I’m surprised. “Wow, really?”
“I should take off—early shift tomorrow.”
“I guess we forgot to look at the lost-and-found stuff,” I muse.
“Maybe talkin’ was nicer. Another time soon, though?”
“Okay,” I agree.
Matt swallows the last of his wine as we both get to our feet, then he ventures into the yard to retrieve both our hats.
When he returns to the porch to hand me mine and our eyes connect, I see mischief in his gaze and something more I can’t identify.
“I’d offer to walk you home, but we’re already here,” he says.
Then he gives his head a speculative tilt. “Do I get a goodnight kiss?”
Where on earth did that come from? That potent wine, I suppose. I simply flash a wide-eyed look of contempt.
“I’ll take that as a no,” he tells me on a soft chuckle.
“You take it correctly,” I confirm.
After which he leaves the porch again, this time starting across the yard. Looking over his shoulder, he calls, “By the way, that was flirtin’.”
I leave the dishes in the sink, a little tired from ... everything. The wine. The intense conversation. Matthew Cordray’s compliments.
It’s hard not to think he’s just sweet-talking me.
But on the other hand, if he doesn’t find me attractive, why would he be flirting?
I know for some men the nearest available vagina will do, but if he’s that kind of guy, there’s always Joy Lynn.
I scrunch my nose as I head to the bedroom—the idea of them together bugs me worse now.
Though maybe them having some kind of relationship is just a figment of my imagination.
Wine is jumbling all my thoughts together nonsensically. And after I change into pj’s, I walk into the bathroom to wash up and I peer into the medicine cabinet mirror hoping I see ... what he sees. What he said he sees. That my eyes and smile are all I need to feel good about myself.

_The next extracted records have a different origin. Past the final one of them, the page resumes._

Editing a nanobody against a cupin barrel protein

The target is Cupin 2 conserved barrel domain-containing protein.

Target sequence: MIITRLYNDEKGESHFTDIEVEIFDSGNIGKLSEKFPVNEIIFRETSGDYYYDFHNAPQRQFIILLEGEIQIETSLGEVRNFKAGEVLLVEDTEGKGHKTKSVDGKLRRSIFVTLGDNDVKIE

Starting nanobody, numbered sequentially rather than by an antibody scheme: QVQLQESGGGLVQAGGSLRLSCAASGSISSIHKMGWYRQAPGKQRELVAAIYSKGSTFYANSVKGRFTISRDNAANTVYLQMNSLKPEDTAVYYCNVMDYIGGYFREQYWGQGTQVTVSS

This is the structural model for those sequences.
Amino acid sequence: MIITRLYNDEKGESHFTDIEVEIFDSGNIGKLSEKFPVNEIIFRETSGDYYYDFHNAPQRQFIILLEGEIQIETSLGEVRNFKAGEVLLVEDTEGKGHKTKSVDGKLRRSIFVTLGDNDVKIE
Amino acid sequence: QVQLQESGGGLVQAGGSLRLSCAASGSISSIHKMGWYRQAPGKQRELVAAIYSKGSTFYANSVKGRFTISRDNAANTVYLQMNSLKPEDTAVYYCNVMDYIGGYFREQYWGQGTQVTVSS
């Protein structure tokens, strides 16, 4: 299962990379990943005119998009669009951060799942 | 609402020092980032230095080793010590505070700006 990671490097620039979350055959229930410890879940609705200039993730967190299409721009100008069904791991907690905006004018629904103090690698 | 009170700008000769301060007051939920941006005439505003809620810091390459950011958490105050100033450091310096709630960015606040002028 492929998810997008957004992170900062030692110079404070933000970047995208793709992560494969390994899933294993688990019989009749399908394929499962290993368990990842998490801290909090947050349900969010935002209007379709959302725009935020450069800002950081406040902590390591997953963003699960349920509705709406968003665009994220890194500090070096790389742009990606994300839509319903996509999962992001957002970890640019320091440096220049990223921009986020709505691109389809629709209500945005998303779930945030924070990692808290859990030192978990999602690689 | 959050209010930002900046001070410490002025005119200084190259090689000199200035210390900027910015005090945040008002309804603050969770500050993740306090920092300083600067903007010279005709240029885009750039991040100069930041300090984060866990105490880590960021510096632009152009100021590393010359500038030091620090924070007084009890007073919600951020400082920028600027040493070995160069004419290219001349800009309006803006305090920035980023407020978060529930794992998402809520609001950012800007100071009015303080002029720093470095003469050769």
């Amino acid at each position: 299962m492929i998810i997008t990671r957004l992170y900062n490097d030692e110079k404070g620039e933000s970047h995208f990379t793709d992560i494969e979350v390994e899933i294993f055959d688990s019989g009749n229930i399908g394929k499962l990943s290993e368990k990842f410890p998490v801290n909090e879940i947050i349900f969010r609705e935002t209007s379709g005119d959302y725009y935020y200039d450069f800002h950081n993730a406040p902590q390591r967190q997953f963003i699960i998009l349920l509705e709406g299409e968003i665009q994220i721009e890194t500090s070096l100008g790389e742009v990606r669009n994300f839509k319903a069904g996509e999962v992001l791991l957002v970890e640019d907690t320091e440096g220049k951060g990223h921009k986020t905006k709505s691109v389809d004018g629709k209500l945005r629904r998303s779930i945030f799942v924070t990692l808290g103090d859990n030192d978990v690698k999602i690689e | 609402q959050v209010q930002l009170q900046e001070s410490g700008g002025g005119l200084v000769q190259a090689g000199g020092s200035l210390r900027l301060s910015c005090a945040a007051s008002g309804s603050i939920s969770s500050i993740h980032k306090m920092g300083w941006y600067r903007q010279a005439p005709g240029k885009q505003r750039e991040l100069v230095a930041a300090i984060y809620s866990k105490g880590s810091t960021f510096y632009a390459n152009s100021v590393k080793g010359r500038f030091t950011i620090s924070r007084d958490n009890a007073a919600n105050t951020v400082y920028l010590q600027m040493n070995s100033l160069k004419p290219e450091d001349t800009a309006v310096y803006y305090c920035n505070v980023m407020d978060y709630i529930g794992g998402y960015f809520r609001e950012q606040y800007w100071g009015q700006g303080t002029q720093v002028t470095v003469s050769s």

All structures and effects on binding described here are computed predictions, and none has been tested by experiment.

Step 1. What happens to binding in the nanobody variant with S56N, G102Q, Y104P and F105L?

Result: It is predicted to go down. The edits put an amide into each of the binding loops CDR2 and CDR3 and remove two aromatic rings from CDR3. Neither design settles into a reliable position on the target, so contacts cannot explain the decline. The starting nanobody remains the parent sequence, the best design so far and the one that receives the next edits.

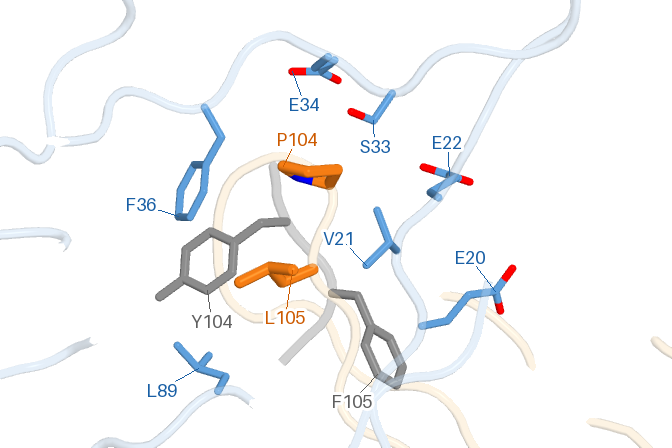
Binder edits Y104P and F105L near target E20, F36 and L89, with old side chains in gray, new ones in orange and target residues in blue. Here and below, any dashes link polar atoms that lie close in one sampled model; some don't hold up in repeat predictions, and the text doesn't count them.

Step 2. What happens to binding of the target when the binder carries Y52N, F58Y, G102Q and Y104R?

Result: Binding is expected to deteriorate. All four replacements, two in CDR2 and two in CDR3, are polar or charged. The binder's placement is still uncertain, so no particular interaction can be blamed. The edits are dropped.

I try to see it, I really do.
Despite those aspirations, however ... despite the soft, optimistic touch of hope that warmed my heart when he called me beautiful ... all I can see looking back at me is a hollow, damaged version of the woman I used to be.
I can’t help it—I’m the woman who loves her hair and makeup and jewelry and wants to be pretty, my version of pretty, not some settled-upon version that people tell me is okay.
I fall into Mabel’s fluffy white bed not wanting to think anymore, feel anymore.
I even find myself reaching over to the nightstand for my old teddy bear, Edgar.
It’s silly, I know. I’m a grown woman. But he reminds me of my mom and dad, and there are moments in life when hugging him feels like the closest I can come to hugging them .
I don’t want to think about my hair, or my scars; I don’t want to think about Matt’s losses or his kindness or his flirtation or what on earth he thinks is going to happen between him and a woman who is obviously not in a good place in her life.
I don’t want to think about all the lost things in the spare bedroom that no one cares about anymore.
I’m ready to float away in those clouds—they’re comforting, and they kind of hold me up, keep me afloat.
A man I accidentally found myself thinking of as handsome tonight told me I am beautiful without my hair.
But if I can’t see it that way myself, maybe it doesn’t count for much.
Sleep feels like a welcome escape from a confusion I didn’t expect to feel even an hour ago.
Maybe whatever was making me hold Matt Cordray at arm’s length up until tonight was an instinct I should have kept following.